From the entries below, say how many lines carry the word "sequence", and give nothing but the number.

----

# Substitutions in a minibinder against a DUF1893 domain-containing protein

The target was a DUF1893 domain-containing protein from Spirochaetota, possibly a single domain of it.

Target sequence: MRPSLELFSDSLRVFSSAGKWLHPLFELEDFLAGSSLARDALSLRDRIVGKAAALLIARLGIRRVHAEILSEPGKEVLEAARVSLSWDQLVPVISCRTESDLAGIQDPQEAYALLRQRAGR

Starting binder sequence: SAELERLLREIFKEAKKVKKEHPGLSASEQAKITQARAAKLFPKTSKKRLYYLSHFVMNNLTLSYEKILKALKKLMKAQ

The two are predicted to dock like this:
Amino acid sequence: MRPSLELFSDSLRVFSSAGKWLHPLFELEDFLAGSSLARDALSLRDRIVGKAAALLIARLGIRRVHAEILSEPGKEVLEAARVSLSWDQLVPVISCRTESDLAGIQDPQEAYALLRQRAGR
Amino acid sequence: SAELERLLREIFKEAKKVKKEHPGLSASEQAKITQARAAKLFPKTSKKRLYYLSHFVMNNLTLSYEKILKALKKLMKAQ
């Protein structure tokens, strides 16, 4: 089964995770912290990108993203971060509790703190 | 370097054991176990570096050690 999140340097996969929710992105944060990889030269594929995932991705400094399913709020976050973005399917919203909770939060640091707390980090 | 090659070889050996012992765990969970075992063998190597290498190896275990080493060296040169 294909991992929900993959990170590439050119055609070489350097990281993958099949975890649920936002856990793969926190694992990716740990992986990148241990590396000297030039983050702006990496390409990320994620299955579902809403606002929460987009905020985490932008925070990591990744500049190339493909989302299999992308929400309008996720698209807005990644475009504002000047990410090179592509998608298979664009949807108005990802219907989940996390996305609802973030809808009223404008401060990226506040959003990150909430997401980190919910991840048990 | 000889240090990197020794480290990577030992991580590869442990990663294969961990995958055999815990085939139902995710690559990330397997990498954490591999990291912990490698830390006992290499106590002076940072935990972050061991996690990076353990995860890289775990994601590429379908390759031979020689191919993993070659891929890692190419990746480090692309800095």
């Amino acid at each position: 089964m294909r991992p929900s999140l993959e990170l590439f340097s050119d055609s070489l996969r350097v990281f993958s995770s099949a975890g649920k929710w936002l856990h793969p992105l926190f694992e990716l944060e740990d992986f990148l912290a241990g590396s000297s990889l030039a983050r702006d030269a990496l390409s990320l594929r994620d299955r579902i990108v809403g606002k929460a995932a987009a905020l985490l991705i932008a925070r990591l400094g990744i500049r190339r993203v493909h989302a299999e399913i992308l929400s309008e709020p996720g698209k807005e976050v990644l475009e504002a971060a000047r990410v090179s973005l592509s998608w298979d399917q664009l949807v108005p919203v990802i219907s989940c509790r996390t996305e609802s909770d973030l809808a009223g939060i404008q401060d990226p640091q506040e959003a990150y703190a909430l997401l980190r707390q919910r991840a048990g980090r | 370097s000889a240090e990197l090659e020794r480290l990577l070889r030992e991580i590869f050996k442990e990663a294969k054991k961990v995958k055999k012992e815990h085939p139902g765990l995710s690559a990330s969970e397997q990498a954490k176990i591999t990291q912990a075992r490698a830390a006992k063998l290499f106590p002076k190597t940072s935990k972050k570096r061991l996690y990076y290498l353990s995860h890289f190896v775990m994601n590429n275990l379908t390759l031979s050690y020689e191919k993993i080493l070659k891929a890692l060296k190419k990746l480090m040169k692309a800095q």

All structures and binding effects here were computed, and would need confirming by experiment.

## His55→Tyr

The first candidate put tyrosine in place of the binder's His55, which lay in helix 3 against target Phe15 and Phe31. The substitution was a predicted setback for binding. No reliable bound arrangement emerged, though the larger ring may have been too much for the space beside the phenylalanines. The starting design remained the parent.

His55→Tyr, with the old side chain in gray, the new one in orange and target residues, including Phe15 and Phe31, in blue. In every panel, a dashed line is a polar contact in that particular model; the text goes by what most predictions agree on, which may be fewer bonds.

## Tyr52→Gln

----

_Answer to this exercise_
4